As shareholders, we’re also concerned with the dollar amounts that the chief executives get paid. As long as their pay is linked to performance, we don’t have a problem with how much they get paid.
But don’t you need a strong management to ensure a company runs well?
Well, we’re not talking about shareholders providing management with advice on specific, day-to-day themes of how to run the company. Obviously, you’re paying management to run the company, they’re there day-to-day, and they need to develop the strategy. Where the problem comes in is when management fails to perform, and shareholders have no way to get rid of them.
So is that the ultimate goal, to make a change in management when a company isn’t doing well?
The ultimate goal is to enable the shareholders to have the tools to hold management accountable. That doesn’t mean that we’re advocating some big upheaval, changing all the management. We want to see the best people in those positions. We want to see a meritocracy.
If there’s competition for jobs on the level of janitor or salesman or engineer, there should also be competition for jobs at the level of top management.
They should have to compete to be there, and by and large they don’t. They compete to get there.

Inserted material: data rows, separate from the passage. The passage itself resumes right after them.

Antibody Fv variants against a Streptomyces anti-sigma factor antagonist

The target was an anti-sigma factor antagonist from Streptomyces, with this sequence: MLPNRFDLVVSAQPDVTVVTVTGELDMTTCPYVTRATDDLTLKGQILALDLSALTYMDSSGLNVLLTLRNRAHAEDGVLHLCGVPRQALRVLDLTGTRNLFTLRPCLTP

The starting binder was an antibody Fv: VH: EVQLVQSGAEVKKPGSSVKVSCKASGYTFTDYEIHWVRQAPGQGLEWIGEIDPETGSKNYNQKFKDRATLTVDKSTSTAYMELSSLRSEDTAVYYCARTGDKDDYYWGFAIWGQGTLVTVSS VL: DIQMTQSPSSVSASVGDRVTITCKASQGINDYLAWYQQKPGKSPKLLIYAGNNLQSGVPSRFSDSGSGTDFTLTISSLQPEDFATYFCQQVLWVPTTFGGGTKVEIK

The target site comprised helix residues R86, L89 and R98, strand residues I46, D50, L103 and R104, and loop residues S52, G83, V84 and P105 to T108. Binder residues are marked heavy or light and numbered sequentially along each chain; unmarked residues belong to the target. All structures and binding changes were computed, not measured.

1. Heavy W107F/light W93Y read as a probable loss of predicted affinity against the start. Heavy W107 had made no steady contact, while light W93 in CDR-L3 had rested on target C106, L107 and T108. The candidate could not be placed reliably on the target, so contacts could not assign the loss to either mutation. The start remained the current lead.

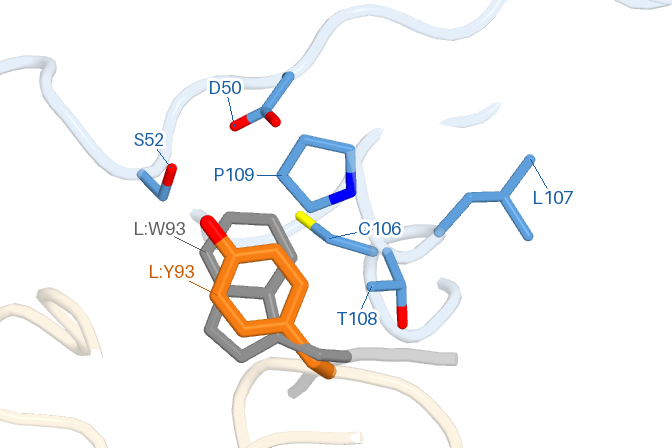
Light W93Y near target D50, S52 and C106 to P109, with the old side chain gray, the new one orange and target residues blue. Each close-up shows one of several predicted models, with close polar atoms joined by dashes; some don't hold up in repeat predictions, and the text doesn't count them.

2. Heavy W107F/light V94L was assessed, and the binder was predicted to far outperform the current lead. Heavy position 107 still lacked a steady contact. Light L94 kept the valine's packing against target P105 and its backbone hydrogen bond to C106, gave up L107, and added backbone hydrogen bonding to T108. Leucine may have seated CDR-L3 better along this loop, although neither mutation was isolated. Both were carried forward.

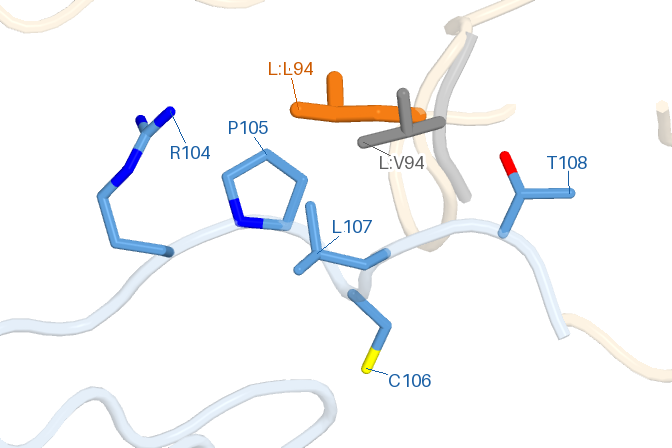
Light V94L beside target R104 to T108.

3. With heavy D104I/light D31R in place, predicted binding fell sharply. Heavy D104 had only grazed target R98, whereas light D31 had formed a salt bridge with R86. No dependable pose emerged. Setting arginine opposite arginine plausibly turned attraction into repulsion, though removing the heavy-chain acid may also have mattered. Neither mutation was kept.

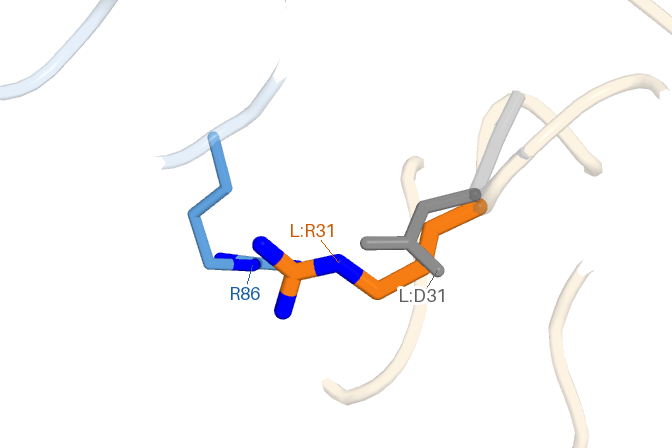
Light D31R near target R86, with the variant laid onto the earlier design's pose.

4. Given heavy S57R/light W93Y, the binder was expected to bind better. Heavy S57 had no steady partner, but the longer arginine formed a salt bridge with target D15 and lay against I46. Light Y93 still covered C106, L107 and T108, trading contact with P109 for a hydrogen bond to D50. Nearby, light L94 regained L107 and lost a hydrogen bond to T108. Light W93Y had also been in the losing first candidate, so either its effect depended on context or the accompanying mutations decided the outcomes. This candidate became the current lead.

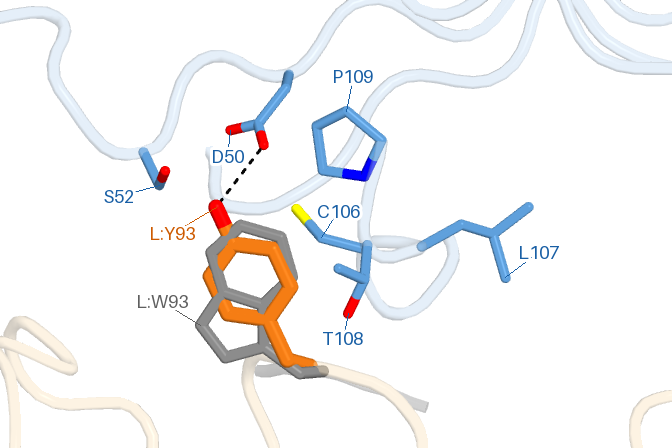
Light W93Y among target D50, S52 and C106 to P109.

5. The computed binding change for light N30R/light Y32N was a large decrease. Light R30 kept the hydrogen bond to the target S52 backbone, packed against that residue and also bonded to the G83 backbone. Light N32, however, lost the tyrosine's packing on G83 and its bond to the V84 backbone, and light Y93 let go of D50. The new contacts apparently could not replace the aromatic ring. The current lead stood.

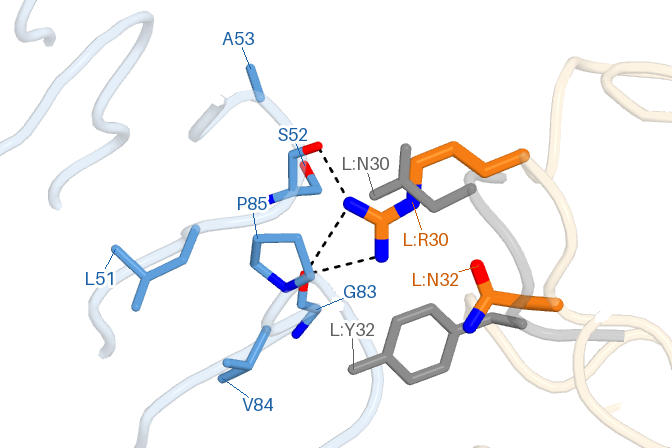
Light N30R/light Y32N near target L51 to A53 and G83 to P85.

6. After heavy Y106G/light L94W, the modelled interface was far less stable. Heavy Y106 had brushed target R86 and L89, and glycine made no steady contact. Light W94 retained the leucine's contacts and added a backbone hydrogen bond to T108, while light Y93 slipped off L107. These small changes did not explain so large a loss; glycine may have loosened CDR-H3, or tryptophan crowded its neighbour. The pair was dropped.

But once they get to those top management positions, the way the proxy system is set up, it’s very difficult to make any changes.
How did you get involved with the United Shareholders Assn.?

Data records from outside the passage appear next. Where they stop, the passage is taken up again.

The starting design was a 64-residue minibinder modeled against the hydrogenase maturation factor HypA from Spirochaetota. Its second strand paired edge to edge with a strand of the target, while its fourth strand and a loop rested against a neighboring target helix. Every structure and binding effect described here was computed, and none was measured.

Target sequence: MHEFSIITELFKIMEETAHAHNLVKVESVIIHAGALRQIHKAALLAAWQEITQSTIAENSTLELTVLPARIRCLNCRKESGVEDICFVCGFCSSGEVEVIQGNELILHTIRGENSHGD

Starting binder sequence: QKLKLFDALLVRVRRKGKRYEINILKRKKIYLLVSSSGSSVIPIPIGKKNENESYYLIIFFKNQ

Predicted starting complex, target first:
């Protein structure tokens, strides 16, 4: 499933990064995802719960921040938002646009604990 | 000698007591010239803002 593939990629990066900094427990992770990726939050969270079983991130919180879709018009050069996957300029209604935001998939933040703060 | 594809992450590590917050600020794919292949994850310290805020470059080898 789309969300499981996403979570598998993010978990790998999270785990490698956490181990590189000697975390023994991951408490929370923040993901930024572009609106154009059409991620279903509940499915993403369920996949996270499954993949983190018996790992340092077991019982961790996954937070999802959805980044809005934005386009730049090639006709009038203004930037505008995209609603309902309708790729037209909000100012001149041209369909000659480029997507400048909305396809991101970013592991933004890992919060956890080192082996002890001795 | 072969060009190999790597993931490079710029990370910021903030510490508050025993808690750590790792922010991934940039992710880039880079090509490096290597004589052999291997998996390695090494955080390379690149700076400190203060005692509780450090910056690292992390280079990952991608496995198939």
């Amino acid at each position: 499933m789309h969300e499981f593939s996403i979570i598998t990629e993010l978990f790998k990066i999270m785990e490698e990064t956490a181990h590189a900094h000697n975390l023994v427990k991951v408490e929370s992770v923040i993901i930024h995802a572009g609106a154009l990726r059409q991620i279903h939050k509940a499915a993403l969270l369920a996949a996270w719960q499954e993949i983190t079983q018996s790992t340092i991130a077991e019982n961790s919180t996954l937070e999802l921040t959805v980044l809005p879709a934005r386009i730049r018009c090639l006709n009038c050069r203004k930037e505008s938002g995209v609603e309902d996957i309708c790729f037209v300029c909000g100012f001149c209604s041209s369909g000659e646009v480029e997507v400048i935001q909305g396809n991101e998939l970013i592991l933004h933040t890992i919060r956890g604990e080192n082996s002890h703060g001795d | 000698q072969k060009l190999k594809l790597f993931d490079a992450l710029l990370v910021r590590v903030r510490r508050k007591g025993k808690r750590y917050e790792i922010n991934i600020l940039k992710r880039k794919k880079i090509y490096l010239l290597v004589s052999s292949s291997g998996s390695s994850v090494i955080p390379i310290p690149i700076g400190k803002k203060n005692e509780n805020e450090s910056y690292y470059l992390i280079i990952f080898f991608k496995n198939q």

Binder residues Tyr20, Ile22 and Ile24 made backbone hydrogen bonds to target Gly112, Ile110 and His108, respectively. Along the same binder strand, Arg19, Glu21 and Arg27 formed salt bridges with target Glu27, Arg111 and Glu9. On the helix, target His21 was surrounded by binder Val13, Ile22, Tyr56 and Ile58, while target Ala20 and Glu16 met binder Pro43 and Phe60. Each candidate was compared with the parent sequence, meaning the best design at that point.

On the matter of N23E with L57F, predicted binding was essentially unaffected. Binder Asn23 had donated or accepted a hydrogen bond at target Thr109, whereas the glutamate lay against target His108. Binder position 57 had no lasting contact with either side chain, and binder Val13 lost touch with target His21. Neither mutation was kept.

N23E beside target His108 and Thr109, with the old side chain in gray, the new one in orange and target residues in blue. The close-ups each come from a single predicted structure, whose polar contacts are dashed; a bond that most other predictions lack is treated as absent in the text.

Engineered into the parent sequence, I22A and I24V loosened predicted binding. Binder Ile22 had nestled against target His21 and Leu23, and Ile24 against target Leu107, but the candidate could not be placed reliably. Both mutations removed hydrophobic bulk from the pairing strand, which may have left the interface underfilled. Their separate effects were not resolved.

I don’t have a (master’s in business administration). In fact, I don’t even have a bachelor’s degree. But I’m somewhat successful in business, and I have a perspective that comes from a non-conventional, non-academic background. I’d read a couple of articles on Boone Pickens, and what he was talking about made sense to me.
I do what I can because, to me, it is an issue that affects everybody. If you don’t have a free market for corporate control, you can do a tremendous job as a worker and still be out of work. Not only does that affect you, but if you’re out of work, how are you going to come in my restaurant and spend money? You’re not. It affects everybody.

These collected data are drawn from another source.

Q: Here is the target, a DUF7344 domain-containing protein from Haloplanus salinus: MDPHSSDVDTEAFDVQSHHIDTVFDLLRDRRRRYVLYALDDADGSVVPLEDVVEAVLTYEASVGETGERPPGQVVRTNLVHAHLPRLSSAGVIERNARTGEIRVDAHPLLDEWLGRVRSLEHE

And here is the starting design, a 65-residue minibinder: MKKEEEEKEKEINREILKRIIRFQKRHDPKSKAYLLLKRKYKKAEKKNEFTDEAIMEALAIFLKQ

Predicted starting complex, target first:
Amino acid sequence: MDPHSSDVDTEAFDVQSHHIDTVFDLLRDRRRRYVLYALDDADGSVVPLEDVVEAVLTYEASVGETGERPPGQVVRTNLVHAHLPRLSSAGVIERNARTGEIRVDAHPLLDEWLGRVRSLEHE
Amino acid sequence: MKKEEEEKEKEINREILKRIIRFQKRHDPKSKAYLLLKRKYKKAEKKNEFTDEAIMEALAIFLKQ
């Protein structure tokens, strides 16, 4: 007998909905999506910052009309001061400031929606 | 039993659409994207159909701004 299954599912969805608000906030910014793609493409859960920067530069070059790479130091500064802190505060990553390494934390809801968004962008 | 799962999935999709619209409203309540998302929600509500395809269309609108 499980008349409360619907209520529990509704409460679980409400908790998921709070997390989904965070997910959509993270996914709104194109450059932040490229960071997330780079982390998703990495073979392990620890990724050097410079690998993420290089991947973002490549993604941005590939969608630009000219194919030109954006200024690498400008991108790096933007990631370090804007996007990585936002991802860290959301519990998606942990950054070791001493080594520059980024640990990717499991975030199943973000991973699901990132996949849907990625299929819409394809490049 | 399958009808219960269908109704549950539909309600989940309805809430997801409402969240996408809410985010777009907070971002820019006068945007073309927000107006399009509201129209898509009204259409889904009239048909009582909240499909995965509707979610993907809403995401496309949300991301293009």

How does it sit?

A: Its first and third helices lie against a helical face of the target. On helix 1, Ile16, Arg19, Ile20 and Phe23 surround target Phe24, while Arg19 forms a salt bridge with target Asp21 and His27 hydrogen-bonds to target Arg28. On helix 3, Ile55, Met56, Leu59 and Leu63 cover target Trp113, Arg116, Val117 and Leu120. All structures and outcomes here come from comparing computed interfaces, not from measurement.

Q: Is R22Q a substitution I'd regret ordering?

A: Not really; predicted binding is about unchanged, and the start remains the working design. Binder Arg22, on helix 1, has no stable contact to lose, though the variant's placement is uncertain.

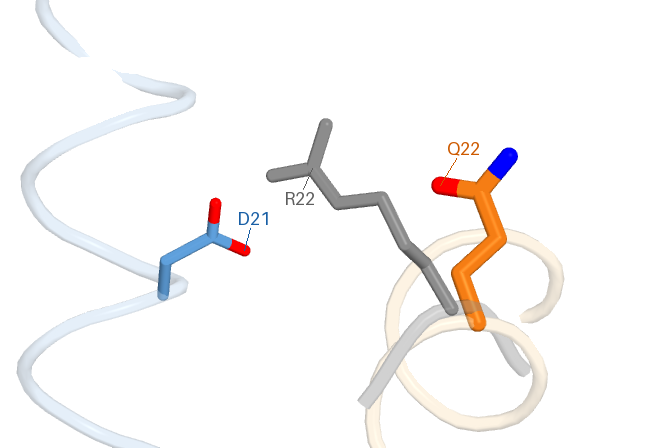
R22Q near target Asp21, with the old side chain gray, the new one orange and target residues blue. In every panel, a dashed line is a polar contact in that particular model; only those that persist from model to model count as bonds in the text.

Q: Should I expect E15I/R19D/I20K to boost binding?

Would you ever take your company public?
Sure. When you go public, if you time it right, you make a fortune. But then you are an employee. So you have to accept that you must perform at a level competitive with whoever else shareholders could hire to do the job. Or you have to get out. And I would accept that.
One great thing about Boone Pickens is that he talks the talk, and he walks the walk. In his company, you don’t have a staggered board or a poison pill or a golden parachute program. You do have confidential voting of shares. In other words, the standards he sets for other managements, he lives up to himself.
On job security for chief executives. . .
“Top corporate management shouldn’t have a whole lot of job security. They’re getting paid a lot of money. If they can’t perform, they need to step aside for someone who can.”
On shareholders holding management accountable. . .
“If you’re a chief executive and you know that if you don’t perform, you’re out, then you’re going to be focused. If you know you’re there until you retire, where’s the incentive?”
On hostile takeovers. . .
“I don’t like the word ‘hostile’ takeover. It’s only necessarily hostile to management. It’s friendly to shareholders, who are paid a big premium.”
On educating shareholders. . .
“Once you know the facts about management entrenchment devices, you realize that these are clearly not in the interest of shareholders.”